Spare a thought for Ikea China, which apologized for a controversial television commercial that caused online outrage from single women.
The Swedish furniture retailer ran what it thought was a lighthearted ad that featured a fierce woman shouting at her daughter, “Don’t call me Mom any more if you cannot bring a boyfriend home.”
The TV ad titled “Celebrate Every Day in an Easy Way” struck a not-so-heartening chord among the increasing number of bachelorettes in China, a country where many parents expect their daughters to get married before they are 30.
Although the 29-second ad depicted a happy ending, with the mom placing Ikea furniture in her living home to welcome the boyfriend, not all unmarried women can find Mr Right.

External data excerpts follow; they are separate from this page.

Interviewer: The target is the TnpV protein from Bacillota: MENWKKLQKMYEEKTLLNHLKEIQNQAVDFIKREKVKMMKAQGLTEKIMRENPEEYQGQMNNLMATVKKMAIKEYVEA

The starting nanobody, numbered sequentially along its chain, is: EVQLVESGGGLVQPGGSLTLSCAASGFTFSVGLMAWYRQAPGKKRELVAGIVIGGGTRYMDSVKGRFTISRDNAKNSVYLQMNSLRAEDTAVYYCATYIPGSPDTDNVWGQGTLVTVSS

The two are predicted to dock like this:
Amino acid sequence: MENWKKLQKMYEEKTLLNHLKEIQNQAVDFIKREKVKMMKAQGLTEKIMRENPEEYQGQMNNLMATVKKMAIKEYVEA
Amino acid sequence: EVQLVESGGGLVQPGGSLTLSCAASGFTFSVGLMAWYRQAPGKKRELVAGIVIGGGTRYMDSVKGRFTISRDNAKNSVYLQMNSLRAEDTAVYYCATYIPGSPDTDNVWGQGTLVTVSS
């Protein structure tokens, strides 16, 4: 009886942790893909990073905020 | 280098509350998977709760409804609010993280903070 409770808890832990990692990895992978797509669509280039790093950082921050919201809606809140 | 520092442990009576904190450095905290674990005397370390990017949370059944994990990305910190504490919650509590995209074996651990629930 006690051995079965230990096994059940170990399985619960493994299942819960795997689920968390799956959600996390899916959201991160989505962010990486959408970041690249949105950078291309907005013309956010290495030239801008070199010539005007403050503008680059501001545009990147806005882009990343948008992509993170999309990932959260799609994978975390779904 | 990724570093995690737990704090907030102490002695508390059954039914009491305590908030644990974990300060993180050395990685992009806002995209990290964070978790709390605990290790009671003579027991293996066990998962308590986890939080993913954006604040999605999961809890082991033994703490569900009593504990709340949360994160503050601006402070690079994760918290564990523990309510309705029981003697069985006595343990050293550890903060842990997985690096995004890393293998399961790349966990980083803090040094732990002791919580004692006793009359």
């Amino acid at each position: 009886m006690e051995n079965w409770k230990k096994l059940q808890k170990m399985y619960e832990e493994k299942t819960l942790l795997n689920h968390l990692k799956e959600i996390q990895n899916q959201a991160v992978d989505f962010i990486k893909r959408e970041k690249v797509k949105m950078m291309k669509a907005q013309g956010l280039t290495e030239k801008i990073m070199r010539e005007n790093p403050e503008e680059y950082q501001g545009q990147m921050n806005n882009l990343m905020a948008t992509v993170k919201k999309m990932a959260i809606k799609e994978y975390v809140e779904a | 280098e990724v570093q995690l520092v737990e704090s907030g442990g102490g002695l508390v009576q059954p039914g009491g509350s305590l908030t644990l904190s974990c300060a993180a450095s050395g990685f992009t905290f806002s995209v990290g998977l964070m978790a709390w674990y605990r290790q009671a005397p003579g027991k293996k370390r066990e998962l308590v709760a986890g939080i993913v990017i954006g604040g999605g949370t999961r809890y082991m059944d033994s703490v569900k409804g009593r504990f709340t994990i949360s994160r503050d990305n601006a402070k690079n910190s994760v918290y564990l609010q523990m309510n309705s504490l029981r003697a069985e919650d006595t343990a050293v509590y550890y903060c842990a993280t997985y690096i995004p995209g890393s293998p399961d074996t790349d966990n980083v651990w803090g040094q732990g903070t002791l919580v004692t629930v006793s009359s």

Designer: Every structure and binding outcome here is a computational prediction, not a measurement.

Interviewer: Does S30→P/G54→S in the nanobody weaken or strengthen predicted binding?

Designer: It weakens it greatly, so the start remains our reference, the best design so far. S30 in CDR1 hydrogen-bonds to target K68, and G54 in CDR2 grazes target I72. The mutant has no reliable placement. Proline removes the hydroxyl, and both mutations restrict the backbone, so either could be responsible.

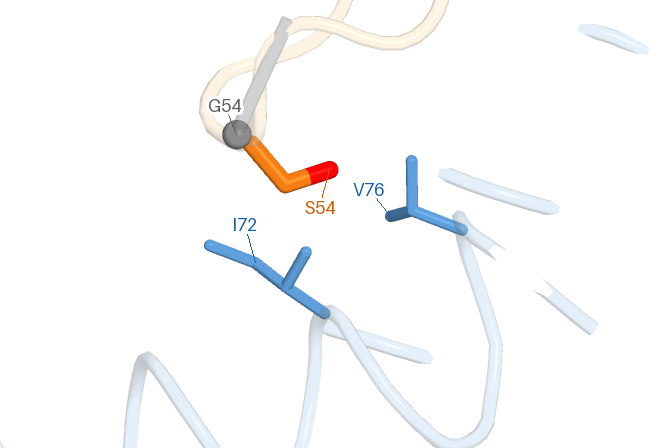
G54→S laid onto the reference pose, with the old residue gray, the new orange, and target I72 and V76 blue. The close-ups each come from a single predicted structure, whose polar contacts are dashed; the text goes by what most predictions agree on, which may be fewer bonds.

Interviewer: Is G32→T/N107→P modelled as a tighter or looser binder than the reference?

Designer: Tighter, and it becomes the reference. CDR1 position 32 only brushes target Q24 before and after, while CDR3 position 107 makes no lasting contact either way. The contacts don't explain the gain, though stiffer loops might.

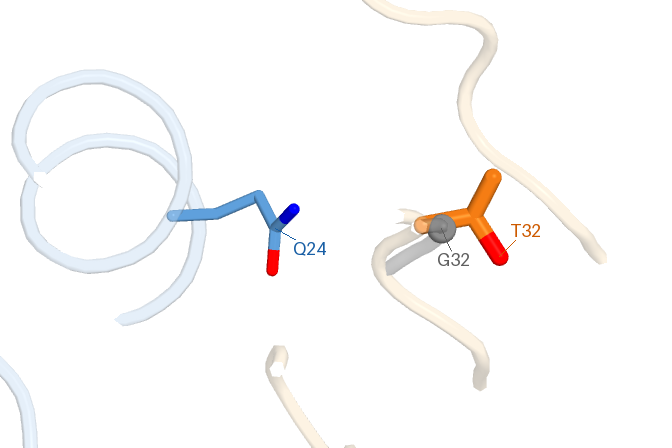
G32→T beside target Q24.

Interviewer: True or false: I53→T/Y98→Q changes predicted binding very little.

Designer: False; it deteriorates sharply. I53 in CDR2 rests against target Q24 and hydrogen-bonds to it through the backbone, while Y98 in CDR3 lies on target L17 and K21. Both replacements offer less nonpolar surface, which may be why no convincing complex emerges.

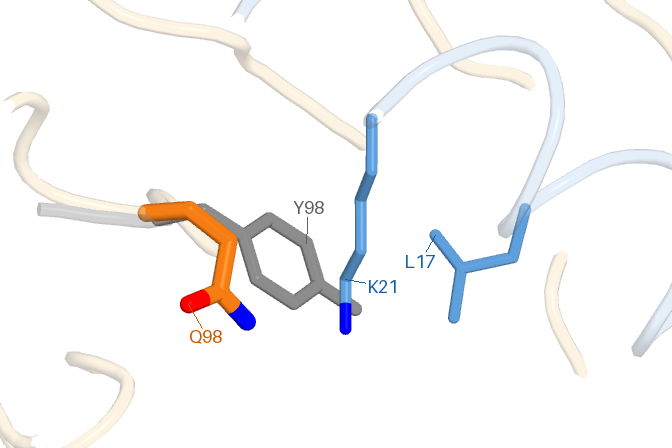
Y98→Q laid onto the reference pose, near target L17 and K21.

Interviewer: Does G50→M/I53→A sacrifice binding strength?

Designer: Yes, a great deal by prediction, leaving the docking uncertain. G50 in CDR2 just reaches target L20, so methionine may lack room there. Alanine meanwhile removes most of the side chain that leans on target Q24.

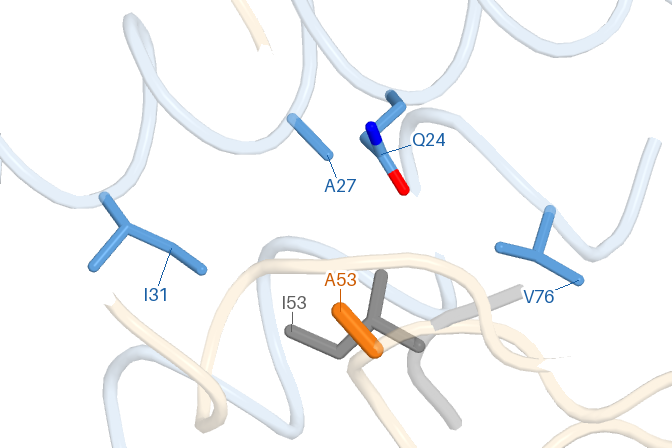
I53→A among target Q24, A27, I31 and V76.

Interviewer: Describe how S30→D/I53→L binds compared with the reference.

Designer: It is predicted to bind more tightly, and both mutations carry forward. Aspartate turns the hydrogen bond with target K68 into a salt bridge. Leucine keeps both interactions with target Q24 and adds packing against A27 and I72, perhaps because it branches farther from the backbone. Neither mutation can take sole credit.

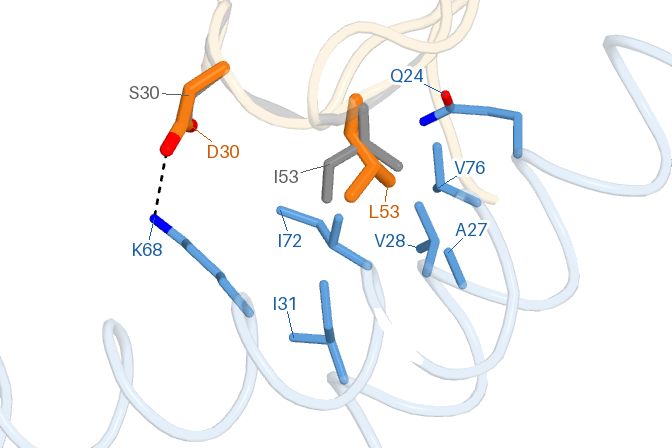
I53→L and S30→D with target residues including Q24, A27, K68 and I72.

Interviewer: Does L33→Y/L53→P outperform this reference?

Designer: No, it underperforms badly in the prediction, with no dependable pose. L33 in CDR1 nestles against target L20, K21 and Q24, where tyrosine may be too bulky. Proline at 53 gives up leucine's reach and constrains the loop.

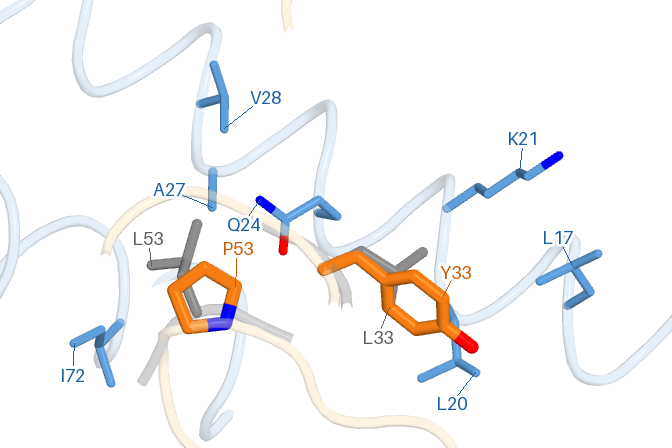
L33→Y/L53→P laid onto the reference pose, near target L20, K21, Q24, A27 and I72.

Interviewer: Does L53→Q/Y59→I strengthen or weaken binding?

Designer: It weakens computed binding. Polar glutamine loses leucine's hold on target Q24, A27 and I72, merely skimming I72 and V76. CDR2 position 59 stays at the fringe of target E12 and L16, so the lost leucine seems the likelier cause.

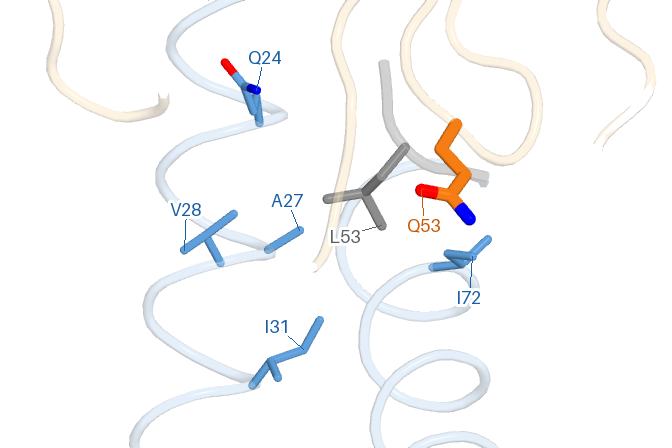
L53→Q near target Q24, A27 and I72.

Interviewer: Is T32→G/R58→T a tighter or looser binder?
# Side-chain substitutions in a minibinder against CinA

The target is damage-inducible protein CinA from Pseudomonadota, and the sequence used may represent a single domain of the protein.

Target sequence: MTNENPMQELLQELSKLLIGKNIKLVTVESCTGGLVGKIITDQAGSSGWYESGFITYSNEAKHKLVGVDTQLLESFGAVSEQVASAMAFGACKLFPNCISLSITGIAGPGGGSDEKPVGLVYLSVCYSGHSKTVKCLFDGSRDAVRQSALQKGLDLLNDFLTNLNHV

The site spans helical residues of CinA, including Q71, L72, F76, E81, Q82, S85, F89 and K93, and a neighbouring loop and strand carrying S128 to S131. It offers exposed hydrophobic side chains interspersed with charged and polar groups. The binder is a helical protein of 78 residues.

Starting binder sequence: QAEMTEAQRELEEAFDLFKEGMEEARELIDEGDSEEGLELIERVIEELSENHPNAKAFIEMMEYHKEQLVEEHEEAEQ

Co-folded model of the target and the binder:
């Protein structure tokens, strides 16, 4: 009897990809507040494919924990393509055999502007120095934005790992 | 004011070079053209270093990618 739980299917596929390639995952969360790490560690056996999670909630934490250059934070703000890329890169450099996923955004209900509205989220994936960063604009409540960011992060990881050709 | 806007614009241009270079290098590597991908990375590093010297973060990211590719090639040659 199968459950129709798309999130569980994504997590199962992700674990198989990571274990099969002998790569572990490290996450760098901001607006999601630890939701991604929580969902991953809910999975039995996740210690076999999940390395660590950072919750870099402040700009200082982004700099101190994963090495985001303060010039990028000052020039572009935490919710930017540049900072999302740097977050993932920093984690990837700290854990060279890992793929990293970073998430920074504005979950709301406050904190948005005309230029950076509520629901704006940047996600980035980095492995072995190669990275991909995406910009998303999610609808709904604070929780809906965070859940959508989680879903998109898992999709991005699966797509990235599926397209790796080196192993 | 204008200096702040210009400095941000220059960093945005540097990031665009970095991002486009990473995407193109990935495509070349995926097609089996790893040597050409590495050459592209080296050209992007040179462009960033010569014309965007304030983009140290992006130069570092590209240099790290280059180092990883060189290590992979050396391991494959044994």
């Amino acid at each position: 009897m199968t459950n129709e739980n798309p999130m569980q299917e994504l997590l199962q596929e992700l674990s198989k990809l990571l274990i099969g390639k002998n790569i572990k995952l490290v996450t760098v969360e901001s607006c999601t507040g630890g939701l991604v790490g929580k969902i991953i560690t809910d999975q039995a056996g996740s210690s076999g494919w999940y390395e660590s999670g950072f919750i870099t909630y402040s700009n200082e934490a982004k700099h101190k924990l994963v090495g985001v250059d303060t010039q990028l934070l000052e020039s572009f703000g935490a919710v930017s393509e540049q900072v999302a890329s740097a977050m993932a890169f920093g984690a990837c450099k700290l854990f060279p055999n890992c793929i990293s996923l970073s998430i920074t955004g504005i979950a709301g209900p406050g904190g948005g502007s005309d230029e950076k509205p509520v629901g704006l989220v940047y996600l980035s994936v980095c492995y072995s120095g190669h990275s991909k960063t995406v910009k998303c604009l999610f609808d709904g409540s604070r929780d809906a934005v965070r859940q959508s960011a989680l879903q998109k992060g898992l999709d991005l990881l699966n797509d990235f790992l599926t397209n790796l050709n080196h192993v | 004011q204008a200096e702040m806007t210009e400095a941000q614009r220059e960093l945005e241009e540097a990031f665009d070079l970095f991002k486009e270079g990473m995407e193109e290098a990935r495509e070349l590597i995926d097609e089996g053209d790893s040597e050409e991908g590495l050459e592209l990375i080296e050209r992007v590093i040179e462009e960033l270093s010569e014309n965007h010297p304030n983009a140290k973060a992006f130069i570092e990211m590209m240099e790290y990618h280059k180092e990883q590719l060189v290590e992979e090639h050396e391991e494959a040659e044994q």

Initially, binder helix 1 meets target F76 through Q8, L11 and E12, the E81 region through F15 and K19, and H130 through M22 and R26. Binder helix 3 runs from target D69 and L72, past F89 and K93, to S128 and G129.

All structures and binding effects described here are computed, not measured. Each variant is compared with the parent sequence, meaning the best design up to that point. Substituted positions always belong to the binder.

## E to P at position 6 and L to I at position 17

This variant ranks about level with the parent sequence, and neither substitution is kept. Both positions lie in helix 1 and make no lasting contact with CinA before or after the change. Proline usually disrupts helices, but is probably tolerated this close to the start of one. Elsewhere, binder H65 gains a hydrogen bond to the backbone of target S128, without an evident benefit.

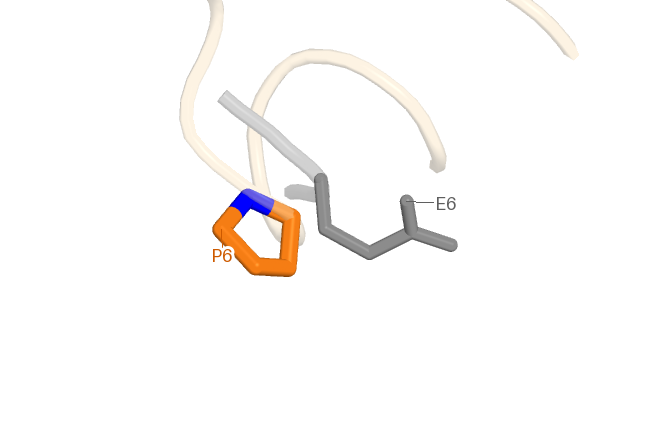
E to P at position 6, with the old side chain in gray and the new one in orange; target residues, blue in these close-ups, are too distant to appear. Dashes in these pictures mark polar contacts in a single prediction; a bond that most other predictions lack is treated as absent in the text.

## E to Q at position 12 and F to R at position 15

After a flood of negative comments on Weibo and other social forums, Ikea took down the ad and apologized, through Weibo, for giving the wrong perception to consumers.
Ikea also emphasized that gender equality was a fundamental part of the company’s culture and values.
Ikea is not the only European brand to have offended increasingly discerning Chinese female consumers.
Audi, in an even worse example, ran an ad comparing the marriage of a young bride to buying a second-hand car.
The German carmaker’s commercial, which aired in mainland China in July, aimed to emphasize the quality of its officially certified used cars. It depicted the mother of a groom examining the bride’s teeth and ears, and even staring at the young woman’s breasts, much to the latter’s displeasure, to make sure she hadn’t had plastic surgery or “fake parts”, before giving a go-ahead for the wedding.
The ad carried a voiceover: “An important decision must be made carefully, and Audi’s official certification can ensure your peace of mind.”
Not surprisingly, the commercial sparked an outcry among Chinese women, forcing the German firm to pull the ad and issue an apology, though many angry women have vowed a boycott of its cars.